Why Is Concrete So Strong?

Concrete is one of the most used materials in the world, and has created some of the biggest and long lasting structures in the world. Concrete is so diverse in what it offers from pavements and roads to skyscrapers and bridges, and the strength of concrete very rarely fails. So, what makes concrete so reliable in strength?


The strength of concrete primarily comes from the production process of concrete. For both small or large aggregates, water and cement is made to join these together and a chemical reaction otherwise known as hydration causes the concrete to harden and the mixture gains maximum strength.

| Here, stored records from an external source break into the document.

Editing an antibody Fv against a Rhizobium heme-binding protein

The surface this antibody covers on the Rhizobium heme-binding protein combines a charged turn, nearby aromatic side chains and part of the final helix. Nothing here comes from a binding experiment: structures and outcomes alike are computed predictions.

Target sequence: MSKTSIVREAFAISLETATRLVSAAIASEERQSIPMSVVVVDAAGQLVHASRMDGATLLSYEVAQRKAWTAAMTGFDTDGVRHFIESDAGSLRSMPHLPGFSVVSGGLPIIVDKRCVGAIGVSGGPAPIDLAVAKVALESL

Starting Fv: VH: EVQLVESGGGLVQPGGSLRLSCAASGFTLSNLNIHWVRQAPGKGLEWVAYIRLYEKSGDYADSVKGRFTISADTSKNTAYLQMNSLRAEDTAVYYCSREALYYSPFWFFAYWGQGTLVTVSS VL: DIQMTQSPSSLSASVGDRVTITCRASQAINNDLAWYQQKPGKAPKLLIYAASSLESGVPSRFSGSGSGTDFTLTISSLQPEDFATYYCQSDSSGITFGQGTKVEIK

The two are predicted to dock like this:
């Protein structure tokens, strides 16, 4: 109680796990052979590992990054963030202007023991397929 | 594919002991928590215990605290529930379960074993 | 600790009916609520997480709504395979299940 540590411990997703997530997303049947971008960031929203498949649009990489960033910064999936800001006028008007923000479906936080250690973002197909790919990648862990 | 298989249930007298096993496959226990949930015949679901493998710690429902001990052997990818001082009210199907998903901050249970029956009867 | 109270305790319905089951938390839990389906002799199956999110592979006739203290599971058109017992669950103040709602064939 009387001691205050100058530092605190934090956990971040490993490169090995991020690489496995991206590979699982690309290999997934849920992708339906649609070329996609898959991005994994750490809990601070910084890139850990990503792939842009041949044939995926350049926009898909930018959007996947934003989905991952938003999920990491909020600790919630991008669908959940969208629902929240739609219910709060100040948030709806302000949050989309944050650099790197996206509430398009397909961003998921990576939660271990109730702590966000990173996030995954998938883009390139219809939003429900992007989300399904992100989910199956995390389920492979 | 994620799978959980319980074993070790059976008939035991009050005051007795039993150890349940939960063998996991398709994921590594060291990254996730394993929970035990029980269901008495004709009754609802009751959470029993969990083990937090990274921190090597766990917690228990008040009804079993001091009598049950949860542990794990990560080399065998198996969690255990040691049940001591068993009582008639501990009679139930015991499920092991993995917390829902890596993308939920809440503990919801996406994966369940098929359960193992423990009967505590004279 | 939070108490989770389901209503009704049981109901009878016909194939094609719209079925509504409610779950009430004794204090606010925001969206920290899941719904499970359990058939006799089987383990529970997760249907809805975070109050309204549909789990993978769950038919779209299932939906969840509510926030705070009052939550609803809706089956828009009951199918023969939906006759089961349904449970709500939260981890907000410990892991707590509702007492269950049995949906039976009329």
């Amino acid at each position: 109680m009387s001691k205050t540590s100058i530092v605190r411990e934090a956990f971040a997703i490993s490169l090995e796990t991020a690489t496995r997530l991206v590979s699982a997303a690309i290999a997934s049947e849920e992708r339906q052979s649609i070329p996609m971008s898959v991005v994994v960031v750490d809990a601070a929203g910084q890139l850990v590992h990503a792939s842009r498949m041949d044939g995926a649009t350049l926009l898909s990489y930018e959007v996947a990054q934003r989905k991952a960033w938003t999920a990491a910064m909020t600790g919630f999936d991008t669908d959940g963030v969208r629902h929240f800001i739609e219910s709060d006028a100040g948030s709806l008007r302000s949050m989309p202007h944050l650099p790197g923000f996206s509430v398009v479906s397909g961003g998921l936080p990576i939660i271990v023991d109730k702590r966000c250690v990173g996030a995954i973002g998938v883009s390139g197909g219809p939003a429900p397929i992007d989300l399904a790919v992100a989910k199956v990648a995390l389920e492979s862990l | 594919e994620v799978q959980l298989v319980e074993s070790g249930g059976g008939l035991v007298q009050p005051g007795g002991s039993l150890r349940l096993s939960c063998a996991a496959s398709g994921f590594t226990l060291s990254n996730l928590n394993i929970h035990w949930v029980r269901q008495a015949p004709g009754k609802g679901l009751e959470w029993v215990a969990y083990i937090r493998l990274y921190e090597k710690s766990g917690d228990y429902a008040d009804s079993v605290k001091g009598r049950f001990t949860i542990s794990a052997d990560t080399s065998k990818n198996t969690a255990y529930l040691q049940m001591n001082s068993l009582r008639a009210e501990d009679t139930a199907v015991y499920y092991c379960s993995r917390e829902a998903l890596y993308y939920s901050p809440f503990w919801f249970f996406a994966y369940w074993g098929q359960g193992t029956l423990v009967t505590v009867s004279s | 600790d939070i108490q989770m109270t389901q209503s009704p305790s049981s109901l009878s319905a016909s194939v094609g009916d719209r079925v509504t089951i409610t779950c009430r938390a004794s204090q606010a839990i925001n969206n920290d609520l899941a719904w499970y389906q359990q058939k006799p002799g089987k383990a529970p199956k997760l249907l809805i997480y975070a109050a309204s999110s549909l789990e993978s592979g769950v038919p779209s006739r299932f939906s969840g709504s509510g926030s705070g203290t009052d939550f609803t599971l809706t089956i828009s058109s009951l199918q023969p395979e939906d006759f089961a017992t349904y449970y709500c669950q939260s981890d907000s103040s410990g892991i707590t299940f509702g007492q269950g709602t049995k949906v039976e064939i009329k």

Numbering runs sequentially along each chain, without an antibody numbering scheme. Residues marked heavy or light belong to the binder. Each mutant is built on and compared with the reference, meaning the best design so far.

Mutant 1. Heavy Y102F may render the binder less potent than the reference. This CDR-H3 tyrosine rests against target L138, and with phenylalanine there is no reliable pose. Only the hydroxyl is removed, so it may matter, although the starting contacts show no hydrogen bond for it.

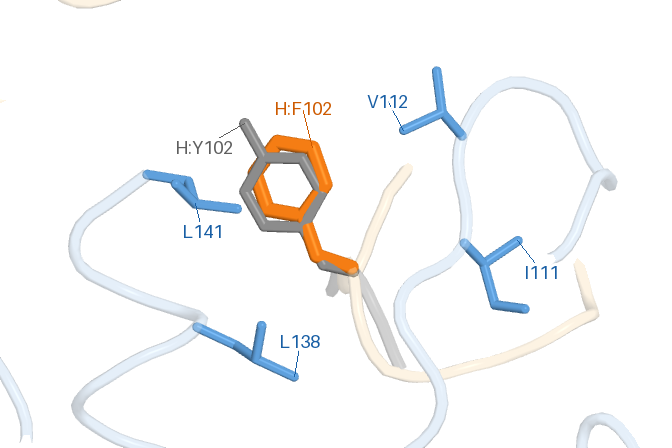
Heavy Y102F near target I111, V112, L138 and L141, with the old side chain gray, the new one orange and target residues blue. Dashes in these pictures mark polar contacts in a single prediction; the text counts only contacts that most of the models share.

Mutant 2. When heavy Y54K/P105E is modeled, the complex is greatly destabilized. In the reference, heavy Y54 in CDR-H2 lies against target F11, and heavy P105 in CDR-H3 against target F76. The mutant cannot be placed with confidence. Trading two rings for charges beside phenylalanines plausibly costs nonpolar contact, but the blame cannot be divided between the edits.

The Science Behind Strength

The science behind the strength of concrete is much more complex than mixing cement and water. Concrete is a composite material, which gains it’s strength when mixed with an aggregate and cement paste, hydration then allows the concrete to cure.

Tricalcium silicate compound is the most important element to concrete strength, releasing calcium ions, hydroxide ions and heat, this will speed up the reaction process.

When the material is saturated with calcium and hydroxide ions, calcium hydroxide begins to crystallise and calcium silicate hydrate forms.

Stronger Concrete

With the science of concrete being full proof, is there an opportunity to strengthen concrete and adapt on the already largely reliable concrete production process.

Higher strength concrete is easily achieved by adjusting the ratio of cement to water, as well as the quality of the aggregates too. Although using less water in your cement mixture will offer a much stronger concrete solution, it is important that you use enough water for the hydration process so that the mixture can saturate at a high level to achieve optimum strength and create a long lasting bond.